U.S. Job Growth Among Benefits Of South Korean Trade Alliance

Guest column submitted by U.S. Senator Mike Crapo

In recent years, the U.S. has slipped from being the top exporter to South Korea to third place.  Tariffs on U.S. products entering this market do not help.  South Korea's agricultural tariffs average almost 49 percent.  Paying nearly $1 billion annually, U.S. exporters to South Korea face average tariffs on industrial goods of more than double the average tariffs South Korea faces exporting to the U.S.  The wound is entirely self-inflicted by the needless delay in passingan agreement to immediately reduce the cost of accessing this important market and increase opportunities for U.S. job creators.  The U.S.-South Korea Free Trade Agreement (KORUS FTA) would decrease trade barriers, boost our exports and strengthen the economic relationship between our two nations. 

Through the KORUS FTA, nearly 95 percent of bilateral trade in consumer and industrial products would become duty-free within three years, and most remaining tariffs would be eliminated within 10 years.  The FTA would immediately eliminate or phase-out tariffs and quotas on a broad range of agricultural products, with almost two-thirds of South Korea's agriculture imports from the U.S. becoming duty-free.  The U.S. International Trade Commission (USITC) estimates the annual increase in U.S. agricultural exports would be from $1.9-3.8 billion under the fully-implemented FTA. 

Idaho exports nearly $300 million in goods to South Korea, our fifth-largest export market.  With four of Idaho's top five export markets in Asia, we can no longer allow our trade competitors in Europe and Australia to displace us in South Korea and elsewhere in Asia.  The KORUS FTA would open the door wider for sales of Idaho and U.S. products in this important and growing region.
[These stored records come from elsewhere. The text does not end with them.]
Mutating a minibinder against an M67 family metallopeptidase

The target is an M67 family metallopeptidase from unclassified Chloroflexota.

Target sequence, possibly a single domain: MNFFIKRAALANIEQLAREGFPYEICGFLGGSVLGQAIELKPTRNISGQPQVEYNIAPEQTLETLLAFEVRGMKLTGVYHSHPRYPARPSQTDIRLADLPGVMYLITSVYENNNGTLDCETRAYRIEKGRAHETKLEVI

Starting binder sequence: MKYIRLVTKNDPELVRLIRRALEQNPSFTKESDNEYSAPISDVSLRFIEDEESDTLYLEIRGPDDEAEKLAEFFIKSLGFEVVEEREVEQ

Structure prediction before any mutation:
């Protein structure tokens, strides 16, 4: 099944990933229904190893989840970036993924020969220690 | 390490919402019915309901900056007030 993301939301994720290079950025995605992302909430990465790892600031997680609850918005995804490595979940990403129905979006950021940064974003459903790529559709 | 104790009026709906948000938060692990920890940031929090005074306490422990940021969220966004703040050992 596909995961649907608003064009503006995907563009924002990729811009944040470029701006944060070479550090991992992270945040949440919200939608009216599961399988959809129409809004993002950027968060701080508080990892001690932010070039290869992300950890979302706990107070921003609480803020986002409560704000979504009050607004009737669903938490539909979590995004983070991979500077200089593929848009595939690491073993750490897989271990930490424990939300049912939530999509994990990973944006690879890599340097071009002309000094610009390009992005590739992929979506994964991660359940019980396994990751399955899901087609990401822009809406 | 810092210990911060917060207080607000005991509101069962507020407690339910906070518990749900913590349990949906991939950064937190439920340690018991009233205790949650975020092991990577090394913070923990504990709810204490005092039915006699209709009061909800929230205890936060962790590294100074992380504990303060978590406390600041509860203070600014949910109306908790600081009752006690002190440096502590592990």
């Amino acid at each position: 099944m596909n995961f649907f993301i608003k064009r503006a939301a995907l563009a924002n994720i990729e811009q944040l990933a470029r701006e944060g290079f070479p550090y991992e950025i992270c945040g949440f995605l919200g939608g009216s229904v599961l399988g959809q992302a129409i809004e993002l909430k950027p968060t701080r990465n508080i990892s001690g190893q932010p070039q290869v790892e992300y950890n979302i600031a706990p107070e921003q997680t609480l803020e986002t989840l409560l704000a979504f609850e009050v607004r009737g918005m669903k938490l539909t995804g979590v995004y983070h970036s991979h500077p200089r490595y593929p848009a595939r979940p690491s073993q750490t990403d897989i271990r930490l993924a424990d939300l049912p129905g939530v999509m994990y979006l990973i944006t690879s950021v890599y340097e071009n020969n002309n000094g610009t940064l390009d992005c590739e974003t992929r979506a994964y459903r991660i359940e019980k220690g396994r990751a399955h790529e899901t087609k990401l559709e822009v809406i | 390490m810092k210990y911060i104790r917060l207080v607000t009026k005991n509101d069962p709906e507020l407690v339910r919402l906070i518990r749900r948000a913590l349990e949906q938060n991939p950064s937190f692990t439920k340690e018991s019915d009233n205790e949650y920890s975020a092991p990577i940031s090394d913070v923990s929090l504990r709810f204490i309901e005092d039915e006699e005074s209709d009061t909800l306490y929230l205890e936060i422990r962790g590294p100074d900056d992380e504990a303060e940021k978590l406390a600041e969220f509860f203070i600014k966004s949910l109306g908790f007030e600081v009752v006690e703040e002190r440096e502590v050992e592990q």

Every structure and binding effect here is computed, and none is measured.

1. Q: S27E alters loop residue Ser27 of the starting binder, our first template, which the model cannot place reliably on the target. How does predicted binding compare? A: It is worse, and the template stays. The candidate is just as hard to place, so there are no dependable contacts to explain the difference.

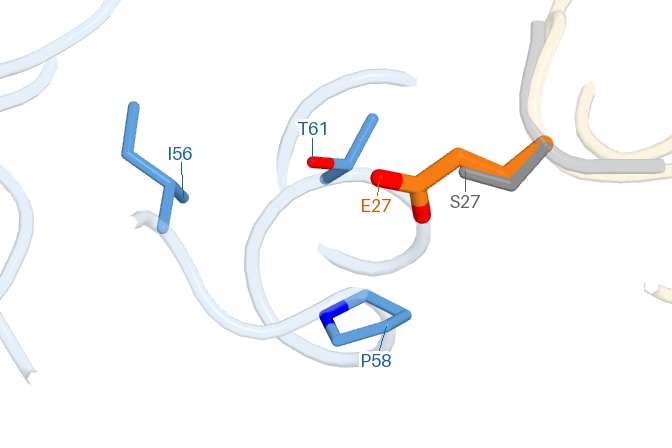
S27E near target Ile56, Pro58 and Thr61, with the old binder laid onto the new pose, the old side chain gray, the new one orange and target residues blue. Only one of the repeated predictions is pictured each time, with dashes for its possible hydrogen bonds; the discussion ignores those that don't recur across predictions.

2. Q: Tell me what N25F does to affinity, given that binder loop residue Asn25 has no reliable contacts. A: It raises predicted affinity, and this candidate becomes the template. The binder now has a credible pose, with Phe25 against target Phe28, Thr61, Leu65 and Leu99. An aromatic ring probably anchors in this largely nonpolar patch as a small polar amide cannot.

Overall, the USITC estimated that the U.S. Gross Domestic Product (GDP) would increase by approximately $10 billion if the KORUS FTA is implemented.  In testimony for the Senate Finance Committee, on which I serve, Deputy U.S. Trade Representative Demetrios Marantis indicated the agreement will strengthen our trade and investment ties to South Korea's $1 trillion economy and create substantial export opportunities.  "The tariff reductions on goods exports alone will lead to significant increases in U.S. exports to Korea that will support over 70,000 additional American jobs."  Others project an even larger boost to our economy.  According to University of Michigan analyses, U.S. GDP would increase by $25.12 billion. 

Additionally, the agreement provides an opportunity to deepen ties with a vital regional security partner.  Our two nations have been allies for more than 60 years.  Thousands of American military personnel serve on the Korean peninsula to enforce regional stability, and South Korea has assisted with multinational efforts in Iraq and Afghanistan.  The U.S. and South Korea have also worked closely in isolating a dangerous North Korea. 

This FTA was signed more than four years ago, and President Obama needlessly delayed submitting implementation legislation to Congress while other countries negotiated and ratified their own accords with South Korea.  With the U.S. unemployment rate persistently above 9 percent, this is an economic growth opportunity we cannot let slip away.

This trade agreement would enhance our global competitiveness and increase ties with an important East Asian ally.  Enactment of the KORUS FTA will be a much-needed step in the right direction, and it should be implemented without further delay.